Автор не вела журналистское расследование. С. Алексиевич стала собирать свидетельства очевидцев аварии, главным и единственным достоинством которых стала – правда. Думая о героях и преступниках Чернобыля, о его жертвах – прошлых и будущих, она переписывалась и встречалась со множеством людей, причастных к этой трагедии, чeм и достигла существенной объективности своих изысканий (что особенно важно!).   

Исповеди очевидцев лишь на первый взгляд могут показаться субъективными, они, исповеди, не всегда скрупулезно точные (что естественно), часто противоречивые, не всегда взвешенные, но всегда искренние. В них главное – правда! Правда неприглаженная, неотфильтрованная официальной цензурой.  

Конечно же,  С. Алексиевич понимала, что человеческая память – коварная вещь: оценивая всю многосложность и противоречивость событий она, память, может исказить происходящее с помощью «внутреннего цензора», окрашивая события в черно-белые тона. Поэтому-то и спешила, по крупицам собирая все, что связано с Чернобылем. «Я должна спешить, так как уходит из жизни поколение героев моих книг, – писала oна. –  В советские времена …собеседники были скованными и многое утаивали (все тот же «цензор» – З.Г.). Однако с годами они стали более свободными и шире раскрылись». Более «свободными» стали и дополнения Алексиевич, в том числе материалы личного дневника, а также те страницы, которые в свое время были вырезаны цензурой, теперь включены в повествование.    

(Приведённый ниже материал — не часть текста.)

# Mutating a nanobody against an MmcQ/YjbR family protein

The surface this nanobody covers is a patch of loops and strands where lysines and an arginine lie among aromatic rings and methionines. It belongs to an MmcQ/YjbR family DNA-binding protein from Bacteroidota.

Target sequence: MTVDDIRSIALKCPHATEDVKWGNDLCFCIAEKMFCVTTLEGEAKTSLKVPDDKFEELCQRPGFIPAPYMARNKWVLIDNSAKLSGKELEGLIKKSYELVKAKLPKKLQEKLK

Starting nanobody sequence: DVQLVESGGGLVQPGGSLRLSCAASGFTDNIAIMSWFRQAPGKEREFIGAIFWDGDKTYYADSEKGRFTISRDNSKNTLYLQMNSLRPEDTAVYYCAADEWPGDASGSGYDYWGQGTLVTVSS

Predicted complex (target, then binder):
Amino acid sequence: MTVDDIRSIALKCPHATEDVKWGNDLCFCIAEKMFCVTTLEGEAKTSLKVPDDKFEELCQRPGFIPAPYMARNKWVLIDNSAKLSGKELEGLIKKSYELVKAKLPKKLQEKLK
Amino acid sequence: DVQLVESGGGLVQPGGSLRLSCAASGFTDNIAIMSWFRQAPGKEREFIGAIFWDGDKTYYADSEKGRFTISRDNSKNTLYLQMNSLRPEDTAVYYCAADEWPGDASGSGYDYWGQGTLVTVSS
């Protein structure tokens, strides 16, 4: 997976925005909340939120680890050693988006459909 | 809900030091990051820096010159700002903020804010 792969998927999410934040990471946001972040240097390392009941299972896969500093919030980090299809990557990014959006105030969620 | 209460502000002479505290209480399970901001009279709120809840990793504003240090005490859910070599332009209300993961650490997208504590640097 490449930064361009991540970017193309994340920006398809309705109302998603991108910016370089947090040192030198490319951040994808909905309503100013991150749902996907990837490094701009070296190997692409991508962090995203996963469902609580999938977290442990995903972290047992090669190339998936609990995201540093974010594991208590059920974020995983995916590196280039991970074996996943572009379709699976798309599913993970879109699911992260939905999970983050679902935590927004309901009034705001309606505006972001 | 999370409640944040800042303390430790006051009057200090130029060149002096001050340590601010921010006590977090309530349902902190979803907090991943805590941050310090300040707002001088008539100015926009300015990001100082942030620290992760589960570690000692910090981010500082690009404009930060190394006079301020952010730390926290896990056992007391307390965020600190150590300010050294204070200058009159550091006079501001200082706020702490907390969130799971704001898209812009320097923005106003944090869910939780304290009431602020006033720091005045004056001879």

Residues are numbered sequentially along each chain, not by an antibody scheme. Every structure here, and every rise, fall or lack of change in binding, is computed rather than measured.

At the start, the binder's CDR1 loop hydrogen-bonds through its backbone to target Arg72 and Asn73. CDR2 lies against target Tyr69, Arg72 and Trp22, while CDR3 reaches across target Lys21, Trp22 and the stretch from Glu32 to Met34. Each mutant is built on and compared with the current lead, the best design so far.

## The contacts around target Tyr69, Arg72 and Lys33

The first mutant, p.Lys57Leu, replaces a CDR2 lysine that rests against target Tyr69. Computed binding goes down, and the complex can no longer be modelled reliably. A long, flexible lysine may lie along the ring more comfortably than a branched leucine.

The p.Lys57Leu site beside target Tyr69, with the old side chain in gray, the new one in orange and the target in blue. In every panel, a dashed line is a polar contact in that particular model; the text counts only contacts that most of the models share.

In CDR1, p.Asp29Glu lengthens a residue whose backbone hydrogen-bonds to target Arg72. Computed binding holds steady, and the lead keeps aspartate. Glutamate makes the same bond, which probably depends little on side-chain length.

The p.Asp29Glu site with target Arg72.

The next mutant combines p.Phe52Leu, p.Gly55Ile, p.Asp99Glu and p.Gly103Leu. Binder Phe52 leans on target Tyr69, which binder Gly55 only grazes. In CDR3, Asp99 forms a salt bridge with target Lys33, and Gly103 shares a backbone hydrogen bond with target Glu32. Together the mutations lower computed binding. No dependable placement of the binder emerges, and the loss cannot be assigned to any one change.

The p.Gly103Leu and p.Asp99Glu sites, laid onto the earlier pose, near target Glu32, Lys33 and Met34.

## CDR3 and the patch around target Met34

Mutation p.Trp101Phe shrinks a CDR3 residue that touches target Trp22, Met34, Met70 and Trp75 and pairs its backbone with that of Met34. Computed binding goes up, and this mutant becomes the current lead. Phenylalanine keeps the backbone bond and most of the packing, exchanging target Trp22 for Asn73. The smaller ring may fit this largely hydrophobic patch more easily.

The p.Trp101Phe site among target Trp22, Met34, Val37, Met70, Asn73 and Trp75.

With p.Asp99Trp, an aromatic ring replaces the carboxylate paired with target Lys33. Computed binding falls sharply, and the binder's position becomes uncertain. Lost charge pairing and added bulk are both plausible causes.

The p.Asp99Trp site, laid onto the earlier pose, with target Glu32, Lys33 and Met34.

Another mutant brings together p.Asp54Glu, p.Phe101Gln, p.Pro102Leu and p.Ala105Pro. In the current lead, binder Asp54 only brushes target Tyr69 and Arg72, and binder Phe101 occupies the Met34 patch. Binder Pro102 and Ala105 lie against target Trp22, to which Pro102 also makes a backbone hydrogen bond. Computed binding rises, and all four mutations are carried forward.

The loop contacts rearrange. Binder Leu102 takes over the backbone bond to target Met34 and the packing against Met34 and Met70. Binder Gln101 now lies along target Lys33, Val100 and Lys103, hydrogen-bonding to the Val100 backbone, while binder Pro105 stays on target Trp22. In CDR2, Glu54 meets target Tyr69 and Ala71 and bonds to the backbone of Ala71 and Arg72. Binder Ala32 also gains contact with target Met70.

Спешила С. Алексиевич еще и потому, что o катастрофе написано много лжи, поскольку нашa страна – это «страна власти, а не страна людей». «Такое неимоверное количество лжи, с которой связан в нашем сознании Чернобыль, было разве только в войну. …Боязнь эта естественна и понятна: такое общество, лишенное власти, как песочный замок без влаги, мгновенно рассыпается. Все мы сейчас пытаемся выбраться из-под его обломков», – объясняет автор своё желание «документировать». А свидетельства очевидцев – это документ.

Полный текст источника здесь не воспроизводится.